就如自己师傅一样,虽说是个真人,可不一样在龙泉观待着,一样穷的没多少肉吃。
真人不真人的,此时的钟文,确实不去想这么多,而他的脑中,却在想着辈份之事来了。
依着刚才李世民所言,自己师傅李道陵是李渊的堂叔,那就是李世民的堂叔祖,而自己又是李道陵的弟子,这么说来的话,那自己是不是李世民的叔叔啊?

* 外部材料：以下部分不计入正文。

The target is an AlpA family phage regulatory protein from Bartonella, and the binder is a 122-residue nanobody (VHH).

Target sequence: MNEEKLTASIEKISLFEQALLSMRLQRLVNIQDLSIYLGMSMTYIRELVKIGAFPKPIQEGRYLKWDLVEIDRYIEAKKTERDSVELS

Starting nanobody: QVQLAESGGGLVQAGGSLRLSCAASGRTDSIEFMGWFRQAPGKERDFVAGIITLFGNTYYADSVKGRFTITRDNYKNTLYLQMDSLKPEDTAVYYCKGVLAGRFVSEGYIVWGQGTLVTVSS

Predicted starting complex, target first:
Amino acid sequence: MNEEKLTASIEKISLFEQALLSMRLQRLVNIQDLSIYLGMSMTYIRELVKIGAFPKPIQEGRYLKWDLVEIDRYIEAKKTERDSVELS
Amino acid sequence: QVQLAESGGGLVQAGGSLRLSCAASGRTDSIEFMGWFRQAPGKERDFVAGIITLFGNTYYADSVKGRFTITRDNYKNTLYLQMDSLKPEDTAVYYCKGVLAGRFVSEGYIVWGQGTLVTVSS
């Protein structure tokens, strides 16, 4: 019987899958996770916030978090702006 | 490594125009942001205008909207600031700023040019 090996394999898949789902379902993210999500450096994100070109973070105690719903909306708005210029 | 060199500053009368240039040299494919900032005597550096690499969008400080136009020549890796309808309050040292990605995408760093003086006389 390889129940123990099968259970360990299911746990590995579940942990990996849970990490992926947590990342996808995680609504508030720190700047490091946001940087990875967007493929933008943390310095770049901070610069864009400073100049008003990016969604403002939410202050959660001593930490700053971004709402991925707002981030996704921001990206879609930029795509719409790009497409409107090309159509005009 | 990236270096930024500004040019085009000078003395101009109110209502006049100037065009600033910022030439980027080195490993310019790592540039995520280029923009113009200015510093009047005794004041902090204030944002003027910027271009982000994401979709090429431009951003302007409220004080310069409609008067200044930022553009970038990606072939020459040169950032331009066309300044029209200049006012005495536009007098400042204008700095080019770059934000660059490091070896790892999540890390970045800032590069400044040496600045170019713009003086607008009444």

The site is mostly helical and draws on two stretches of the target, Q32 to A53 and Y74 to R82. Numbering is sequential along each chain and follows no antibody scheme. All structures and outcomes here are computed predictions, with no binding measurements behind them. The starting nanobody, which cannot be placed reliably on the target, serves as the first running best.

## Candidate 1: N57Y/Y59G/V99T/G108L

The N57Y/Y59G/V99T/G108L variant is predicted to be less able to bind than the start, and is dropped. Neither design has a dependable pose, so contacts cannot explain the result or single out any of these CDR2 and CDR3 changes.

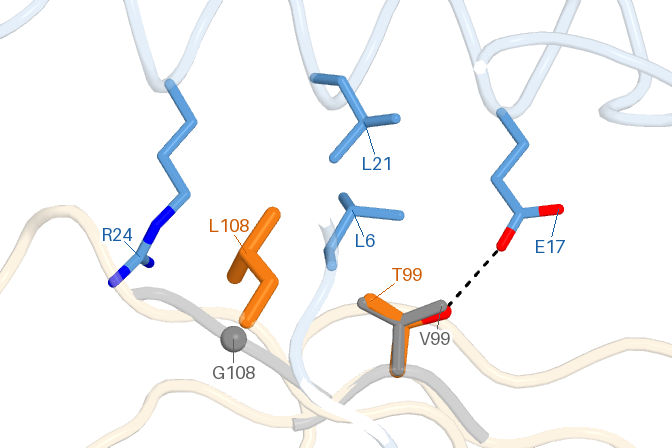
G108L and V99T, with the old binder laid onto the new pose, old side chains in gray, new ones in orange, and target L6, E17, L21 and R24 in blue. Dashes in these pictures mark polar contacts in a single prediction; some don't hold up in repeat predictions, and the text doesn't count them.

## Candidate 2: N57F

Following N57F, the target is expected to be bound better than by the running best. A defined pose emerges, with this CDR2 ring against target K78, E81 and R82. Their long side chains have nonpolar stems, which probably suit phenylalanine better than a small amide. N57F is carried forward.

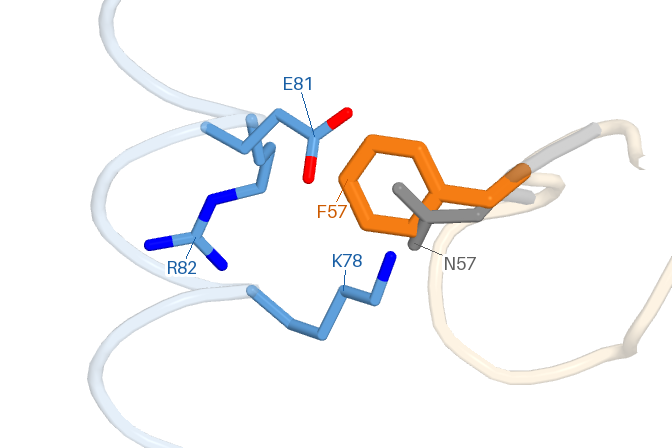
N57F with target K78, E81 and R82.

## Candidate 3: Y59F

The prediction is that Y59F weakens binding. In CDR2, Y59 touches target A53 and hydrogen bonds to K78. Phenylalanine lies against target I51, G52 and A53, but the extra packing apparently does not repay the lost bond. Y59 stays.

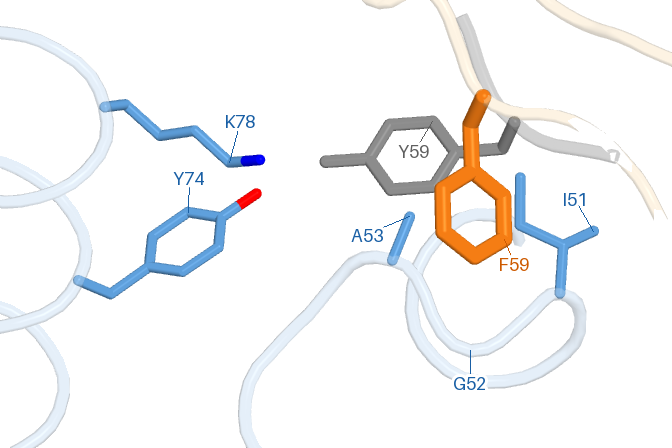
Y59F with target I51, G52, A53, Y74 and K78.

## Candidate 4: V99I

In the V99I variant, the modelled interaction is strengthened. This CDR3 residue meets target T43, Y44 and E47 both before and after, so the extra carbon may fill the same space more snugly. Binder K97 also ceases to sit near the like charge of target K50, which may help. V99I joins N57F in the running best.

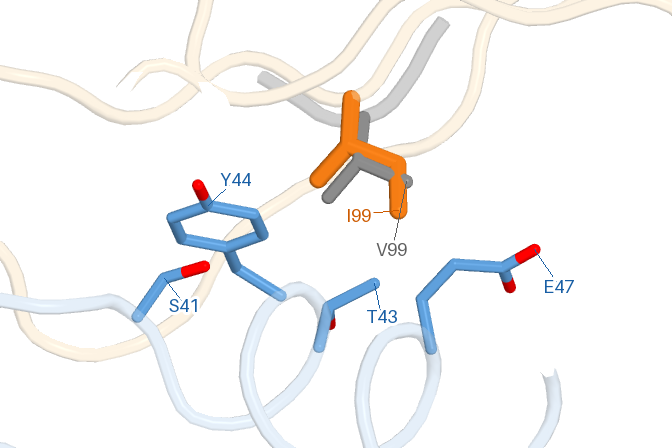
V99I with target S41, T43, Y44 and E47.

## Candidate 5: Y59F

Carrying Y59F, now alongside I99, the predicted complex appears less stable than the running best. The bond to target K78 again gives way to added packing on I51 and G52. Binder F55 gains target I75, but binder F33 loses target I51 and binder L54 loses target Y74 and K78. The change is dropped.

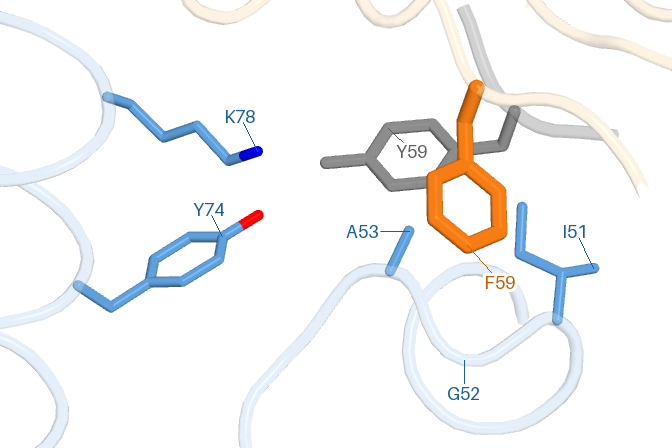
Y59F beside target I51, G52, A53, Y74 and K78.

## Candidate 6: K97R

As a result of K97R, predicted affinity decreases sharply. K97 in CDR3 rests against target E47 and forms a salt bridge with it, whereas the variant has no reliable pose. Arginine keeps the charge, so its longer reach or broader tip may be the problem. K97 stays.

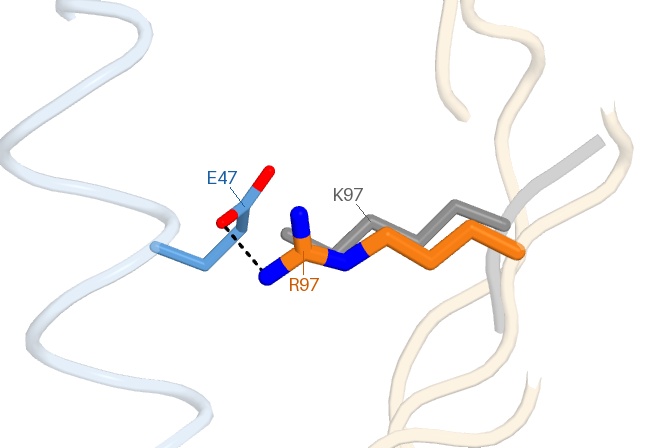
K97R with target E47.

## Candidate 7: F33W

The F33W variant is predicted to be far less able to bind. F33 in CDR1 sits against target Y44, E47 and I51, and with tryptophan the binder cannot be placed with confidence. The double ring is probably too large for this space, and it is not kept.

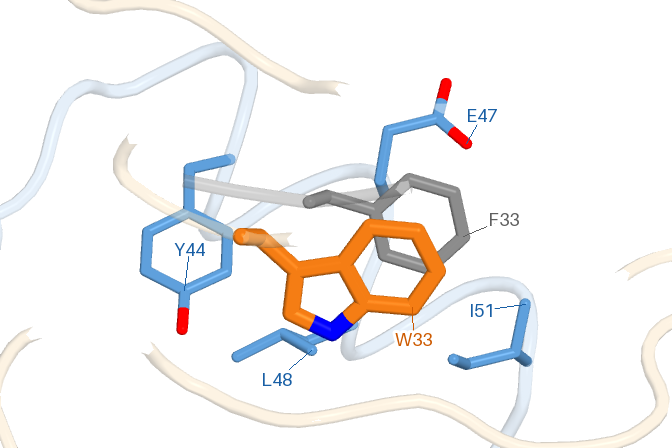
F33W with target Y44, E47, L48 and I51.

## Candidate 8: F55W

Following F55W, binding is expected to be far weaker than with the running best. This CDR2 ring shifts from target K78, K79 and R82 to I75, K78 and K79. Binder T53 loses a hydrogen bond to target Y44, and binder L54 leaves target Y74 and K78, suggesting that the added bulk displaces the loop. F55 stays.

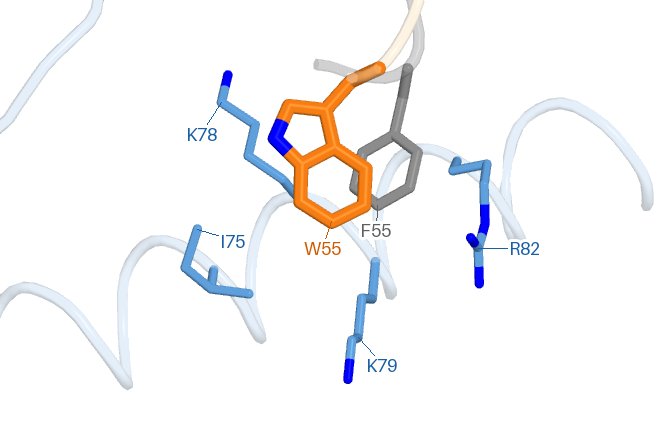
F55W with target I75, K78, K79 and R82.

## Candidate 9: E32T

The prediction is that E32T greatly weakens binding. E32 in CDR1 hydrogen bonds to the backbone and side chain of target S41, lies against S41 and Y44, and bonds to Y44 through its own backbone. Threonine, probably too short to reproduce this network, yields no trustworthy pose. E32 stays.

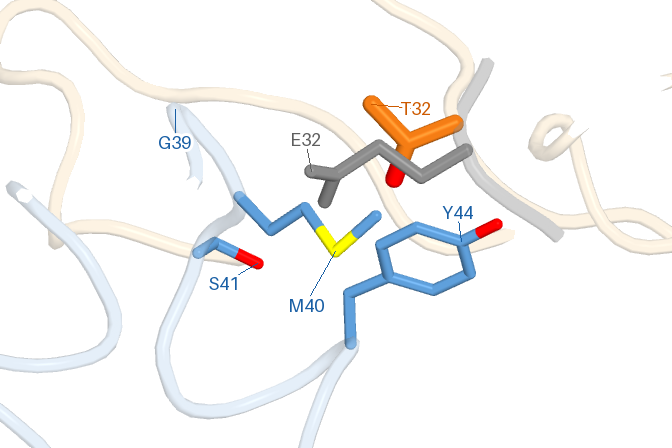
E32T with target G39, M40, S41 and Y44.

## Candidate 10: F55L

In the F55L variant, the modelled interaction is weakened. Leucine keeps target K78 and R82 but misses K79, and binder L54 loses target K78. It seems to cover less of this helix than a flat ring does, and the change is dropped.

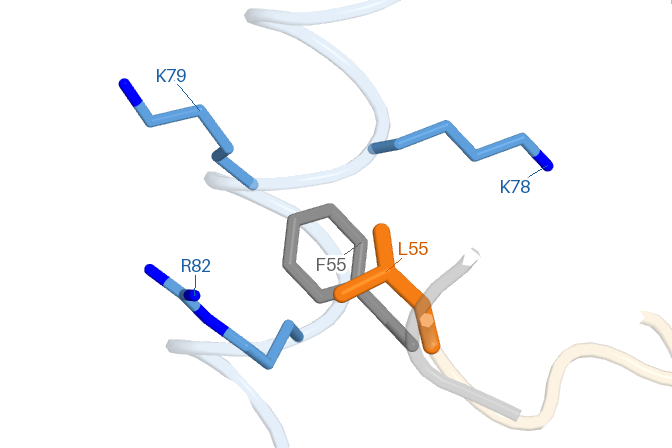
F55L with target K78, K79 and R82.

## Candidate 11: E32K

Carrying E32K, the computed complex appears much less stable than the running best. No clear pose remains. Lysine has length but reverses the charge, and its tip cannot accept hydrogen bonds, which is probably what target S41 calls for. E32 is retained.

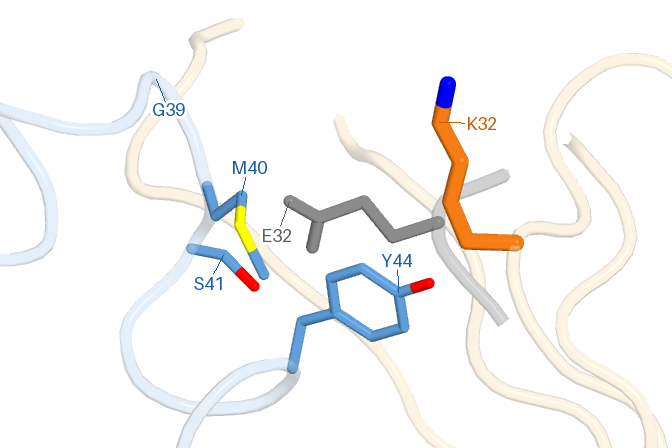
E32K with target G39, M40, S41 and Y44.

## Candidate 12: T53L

冒似是可以这样论的,毕竟,自己师傅的辈份放在那儿,而自己也确实是李道陵的弟子,那李世民是不是该喊自己一声叔叔呢?
不过,钟文还没傻到张嘴就来上一句:世民侄儿。
真要如此的话,估计他的脑袋早已是挂在长安城墙之上当风水头之用了。
辈份之事,在这李世民面前,还不如一句话好用。
要不然,他也不可能弑兄囚父的,这种事情,钟文心知肚明,而且,打他来到这大殿之时,就开始装疯卖傻,为的就是不让李世民惦记上他自己。
哪怕钟文说起来话,基本都是往着非要害之地说去,尽挑着一些让人反感或不喜的话来。
当然,他的这副模样,也是装出来的。
钟文谁都可以不知道,但这唐太宗之名,他必须知道。
来到这宫城之后,他是小心再小心,他可不想因为某些事情,成为李世民的爪牙。
当然,对于那背景之事,他到确实希望如此。
毕竟,在这个时代想要过得好,或者想要有个好前程,自然需要一个强大的背景的。